Susan Holliday on board diversity and spotting new opportunities
An interview with the financial services expert about her board observations and how US boards are different.
Susan Holliday is a financial services executive and advisor who leverages extensive knowledge of capital markets, emerging markets and technology to deliver strategies for global organisations including UBS, Swiss Re and World Bank.
This interview is part of our collaboration with WomenExecs on Boards (WEoB), a global network of Harvard Business School-prepared women with corporate board, C-suite and/or senior executive experience. The alliance will further diversify the Nurole network and connect WEoB’s highly-qualified members with organisations that need their skills and experience.
How have you found the experience of trying to secure board-level positions so far?
A little frustrating! I joined a board of an exciting start-up last May and have also just joined an advisory board. Both came about through contacts and networks. My feeling is that many companies are still looking at the same pool of candidates, former CEOs and founders, who may be great, but diversity of board members in all dimensions is important.
I am worried that by specifying a very detailed spec for the board member, companies may be missing out on great candidates with broader experience.

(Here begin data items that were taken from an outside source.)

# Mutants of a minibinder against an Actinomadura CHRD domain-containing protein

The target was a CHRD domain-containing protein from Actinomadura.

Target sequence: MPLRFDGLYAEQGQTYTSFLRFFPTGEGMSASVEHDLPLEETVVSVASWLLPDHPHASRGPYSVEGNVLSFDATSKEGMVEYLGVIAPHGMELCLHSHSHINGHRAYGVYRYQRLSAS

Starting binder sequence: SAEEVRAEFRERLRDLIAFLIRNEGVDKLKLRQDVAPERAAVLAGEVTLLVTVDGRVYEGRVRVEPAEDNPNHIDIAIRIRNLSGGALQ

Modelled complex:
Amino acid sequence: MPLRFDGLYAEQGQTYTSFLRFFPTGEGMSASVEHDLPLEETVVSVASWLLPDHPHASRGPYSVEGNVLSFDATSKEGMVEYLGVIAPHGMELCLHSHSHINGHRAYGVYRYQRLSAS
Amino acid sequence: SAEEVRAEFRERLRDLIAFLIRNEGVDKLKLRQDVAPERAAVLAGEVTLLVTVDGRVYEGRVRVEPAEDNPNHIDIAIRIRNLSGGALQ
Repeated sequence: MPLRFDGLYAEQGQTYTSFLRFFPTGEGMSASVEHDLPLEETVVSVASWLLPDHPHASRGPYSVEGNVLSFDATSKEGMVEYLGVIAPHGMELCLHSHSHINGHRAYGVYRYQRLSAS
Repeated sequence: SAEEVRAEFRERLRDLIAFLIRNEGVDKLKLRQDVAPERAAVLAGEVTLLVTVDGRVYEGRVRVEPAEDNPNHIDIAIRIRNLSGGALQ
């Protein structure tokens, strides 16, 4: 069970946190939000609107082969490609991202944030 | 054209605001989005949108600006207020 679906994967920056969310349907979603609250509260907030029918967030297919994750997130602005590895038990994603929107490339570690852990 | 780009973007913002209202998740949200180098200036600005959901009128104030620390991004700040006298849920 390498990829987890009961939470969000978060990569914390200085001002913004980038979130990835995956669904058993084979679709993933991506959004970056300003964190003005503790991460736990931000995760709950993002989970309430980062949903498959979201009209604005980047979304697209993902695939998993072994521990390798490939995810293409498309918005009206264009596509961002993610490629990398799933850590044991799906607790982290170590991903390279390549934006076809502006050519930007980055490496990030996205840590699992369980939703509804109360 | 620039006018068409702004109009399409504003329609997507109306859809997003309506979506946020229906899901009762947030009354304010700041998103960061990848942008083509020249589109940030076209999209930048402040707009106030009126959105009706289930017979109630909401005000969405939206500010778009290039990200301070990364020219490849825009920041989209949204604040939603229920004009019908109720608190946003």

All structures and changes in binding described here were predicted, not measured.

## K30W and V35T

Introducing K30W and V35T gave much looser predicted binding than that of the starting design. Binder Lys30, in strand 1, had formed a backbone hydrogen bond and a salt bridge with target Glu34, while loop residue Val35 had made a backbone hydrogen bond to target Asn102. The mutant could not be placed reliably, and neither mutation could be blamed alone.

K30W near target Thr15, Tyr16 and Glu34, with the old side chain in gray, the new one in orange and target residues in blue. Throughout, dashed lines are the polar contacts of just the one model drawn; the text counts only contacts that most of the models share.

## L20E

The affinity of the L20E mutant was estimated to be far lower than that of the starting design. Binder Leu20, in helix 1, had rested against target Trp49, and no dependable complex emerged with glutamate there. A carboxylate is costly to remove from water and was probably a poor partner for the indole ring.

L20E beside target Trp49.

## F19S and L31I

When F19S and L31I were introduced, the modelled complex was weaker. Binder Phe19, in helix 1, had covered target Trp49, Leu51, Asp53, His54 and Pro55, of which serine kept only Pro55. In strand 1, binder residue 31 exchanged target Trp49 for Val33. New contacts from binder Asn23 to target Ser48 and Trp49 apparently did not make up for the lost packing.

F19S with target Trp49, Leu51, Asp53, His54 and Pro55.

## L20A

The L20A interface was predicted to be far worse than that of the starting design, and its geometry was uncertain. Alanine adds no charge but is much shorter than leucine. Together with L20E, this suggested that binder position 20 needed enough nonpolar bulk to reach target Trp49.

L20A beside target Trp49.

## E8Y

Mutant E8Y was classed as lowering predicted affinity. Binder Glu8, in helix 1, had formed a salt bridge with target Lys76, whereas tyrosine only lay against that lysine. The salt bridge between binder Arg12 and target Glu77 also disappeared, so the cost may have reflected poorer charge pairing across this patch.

Is there a difference in the way board leadership is thought about in the US and the Europe?
In the US, you still see the CEO and Chair role filled by the same person, which is not considered good practice elsewhere. The idea of a retirement age for board members is also less common in US, which can be a challenge for board refreshment.
In terms of diversity, Europe has been more comfortable to bring in hard or soft quotas and more disclosure. There is often a lot of pushback on this in the US.

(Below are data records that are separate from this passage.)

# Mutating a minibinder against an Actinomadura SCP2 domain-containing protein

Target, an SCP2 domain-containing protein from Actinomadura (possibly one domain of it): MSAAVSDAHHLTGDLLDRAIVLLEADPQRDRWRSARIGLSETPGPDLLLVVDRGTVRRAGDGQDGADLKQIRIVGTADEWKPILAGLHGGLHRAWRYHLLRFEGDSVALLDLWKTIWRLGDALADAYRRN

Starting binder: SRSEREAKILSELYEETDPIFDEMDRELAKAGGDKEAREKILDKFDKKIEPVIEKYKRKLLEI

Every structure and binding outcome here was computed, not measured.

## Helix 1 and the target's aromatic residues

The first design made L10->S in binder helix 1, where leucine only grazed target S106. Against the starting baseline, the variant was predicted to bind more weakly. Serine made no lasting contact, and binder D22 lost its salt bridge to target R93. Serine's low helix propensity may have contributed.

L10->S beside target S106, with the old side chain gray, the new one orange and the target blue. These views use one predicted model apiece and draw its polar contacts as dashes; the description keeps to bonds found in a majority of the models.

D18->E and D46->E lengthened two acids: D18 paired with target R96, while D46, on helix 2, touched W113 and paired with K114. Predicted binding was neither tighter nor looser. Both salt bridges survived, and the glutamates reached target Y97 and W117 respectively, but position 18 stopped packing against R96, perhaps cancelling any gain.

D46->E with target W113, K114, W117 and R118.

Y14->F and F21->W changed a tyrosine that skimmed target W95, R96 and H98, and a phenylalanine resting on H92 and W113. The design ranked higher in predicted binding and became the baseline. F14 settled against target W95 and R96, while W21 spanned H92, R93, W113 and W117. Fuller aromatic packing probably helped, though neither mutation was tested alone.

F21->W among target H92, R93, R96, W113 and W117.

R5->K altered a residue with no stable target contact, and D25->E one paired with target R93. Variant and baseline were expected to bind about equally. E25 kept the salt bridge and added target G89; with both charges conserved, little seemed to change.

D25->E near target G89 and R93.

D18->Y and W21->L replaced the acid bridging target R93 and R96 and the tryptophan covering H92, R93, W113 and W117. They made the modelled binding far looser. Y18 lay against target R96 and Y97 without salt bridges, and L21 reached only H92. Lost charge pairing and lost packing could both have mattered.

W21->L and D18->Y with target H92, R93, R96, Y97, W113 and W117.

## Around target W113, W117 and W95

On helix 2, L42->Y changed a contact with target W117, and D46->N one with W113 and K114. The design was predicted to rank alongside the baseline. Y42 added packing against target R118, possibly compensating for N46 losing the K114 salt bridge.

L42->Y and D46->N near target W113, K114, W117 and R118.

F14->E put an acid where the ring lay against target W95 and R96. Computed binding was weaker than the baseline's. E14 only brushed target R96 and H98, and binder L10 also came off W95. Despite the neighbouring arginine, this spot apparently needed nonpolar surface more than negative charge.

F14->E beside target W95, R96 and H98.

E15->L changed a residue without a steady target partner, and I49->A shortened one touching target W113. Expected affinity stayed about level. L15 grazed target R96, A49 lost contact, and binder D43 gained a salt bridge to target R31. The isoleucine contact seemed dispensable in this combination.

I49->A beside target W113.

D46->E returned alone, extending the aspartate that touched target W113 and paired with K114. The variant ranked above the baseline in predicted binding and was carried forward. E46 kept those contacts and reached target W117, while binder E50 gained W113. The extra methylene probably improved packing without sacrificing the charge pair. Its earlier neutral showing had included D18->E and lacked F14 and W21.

How do you find the finance world approaches diversity, compared with other sectors?
Traditionally, financial services companies have not been very diverse, particularly at senior management and board levels. My sector, insurance, is a laggard in this. However, in recent years I have seen a lot more focus at banks and insurers, partly because new fintechs are coming into the market with different backgrounds. That said, in finance in general, there are quite a lot of women and it’s very international.
What is stopping organisations turning good intentions around building more diverse boards into action?

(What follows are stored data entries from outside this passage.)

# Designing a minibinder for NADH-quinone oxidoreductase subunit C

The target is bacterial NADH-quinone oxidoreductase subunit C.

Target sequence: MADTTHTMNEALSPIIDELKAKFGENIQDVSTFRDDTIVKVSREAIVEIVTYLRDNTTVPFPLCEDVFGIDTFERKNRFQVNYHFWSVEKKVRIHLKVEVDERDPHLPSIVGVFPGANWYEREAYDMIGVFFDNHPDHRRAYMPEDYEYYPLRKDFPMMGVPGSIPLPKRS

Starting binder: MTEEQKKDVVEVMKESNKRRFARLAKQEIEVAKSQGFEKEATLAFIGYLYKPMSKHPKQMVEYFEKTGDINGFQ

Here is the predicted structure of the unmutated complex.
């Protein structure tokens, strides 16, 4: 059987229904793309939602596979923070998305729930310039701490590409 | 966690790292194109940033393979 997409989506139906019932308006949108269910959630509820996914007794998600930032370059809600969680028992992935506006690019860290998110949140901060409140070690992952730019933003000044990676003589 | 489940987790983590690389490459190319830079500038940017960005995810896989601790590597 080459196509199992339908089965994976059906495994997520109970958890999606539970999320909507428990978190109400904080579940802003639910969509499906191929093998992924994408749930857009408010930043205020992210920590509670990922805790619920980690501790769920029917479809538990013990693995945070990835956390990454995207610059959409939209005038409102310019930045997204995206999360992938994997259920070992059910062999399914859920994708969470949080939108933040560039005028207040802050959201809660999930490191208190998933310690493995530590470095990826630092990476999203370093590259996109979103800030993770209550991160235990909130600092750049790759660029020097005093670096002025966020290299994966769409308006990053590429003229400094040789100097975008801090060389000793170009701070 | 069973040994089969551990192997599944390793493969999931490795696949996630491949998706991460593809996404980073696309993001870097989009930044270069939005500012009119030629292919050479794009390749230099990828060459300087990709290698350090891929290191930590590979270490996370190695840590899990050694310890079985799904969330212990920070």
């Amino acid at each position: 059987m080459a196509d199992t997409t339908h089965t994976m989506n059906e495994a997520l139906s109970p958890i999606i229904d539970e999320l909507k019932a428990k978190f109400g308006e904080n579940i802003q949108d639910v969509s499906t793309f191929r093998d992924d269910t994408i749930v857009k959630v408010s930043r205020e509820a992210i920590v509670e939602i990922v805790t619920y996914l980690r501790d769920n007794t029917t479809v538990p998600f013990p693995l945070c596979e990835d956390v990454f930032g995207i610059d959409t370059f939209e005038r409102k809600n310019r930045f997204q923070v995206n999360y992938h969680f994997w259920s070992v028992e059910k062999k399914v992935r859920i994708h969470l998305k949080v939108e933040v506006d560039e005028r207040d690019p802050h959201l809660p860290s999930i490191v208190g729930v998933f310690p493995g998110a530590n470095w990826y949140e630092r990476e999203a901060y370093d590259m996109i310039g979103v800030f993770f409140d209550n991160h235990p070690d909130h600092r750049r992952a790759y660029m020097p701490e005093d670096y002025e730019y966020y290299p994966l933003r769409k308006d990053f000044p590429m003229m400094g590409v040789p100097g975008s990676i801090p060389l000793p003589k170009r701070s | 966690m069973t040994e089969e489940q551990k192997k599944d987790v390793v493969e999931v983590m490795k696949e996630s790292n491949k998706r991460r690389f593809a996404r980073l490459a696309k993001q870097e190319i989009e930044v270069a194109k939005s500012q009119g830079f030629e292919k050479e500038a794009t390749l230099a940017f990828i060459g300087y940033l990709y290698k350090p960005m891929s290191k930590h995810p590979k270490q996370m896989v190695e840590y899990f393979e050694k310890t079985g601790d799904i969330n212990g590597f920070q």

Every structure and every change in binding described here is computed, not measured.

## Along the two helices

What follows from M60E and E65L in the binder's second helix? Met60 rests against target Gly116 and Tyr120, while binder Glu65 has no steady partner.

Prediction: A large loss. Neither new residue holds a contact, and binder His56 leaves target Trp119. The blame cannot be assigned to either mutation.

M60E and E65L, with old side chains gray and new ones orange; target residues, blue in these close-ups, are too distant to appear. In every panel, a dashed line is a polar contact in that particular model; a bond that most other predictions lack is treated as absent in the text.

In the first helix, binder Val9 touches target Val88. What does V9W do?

To be honest I think it’s laziness and maybe fear. It’s just not true that there are no good diverse candidates out there – just look at the WEoB members as one example. There is too much talk and not enough action. They need to bring women and people of colour onto the board, and then it’ll be obvious to everyone that they not only perform, but also bring added value to the company. Shareholders, whether the company is public or private, should insist on it.
Alongside the bigger systemic issues around gender bias, what are the small ways in which it impacts you as a highly qualified woman?
I think there are a lot of stereotypes about what women are supposed to be like. As an example, I do not have children and I’m not at all interested in cooking, so those are not topics I want to spend a lot of time discussing. It’s the same for other groups too; black men are probably the most impacted by negative stereotyping, at least in the US.
The other thing is that there are still many situations, such as speaking at a conference, where if you’re in a minority, you are going to stand out. It’s an opportunity to shine and to be remembered, but there’s also a risk you attract more negative attention and criticism.
What do boards need to think about post hiring to make sure women feel included and able to contribute as meaningfully as possible?
Building relationships with other board members is critical to being to operate effectively. This applies equally to women and men, and I was fortunate to have met two of my fellow board members as well as the CEO of the company whose board I joined in May 2020, before the lockdown.
I have made a special effort to get to know the other women on boards; if there is an issue about inclusion and being heard, it’s more powerful if we can address it together. I actually think virtual meetings have made it easier for everyone to get air time, because you can’t have more than one person speaking at a time, and it’s more natural to go around the screen. I hope this doesn’t get lost when we get back to meeting in person.
What is the main thing you learned in your career that would be a huge asset to any board you sat on?
Lots of things, but just to mention two – crisis management, based on both the successful and less successful experiences I had as a Head of IR in the global financial crisis. The other thing is being able to spot trends early and see how those will lead to new opportunities and risks for a company.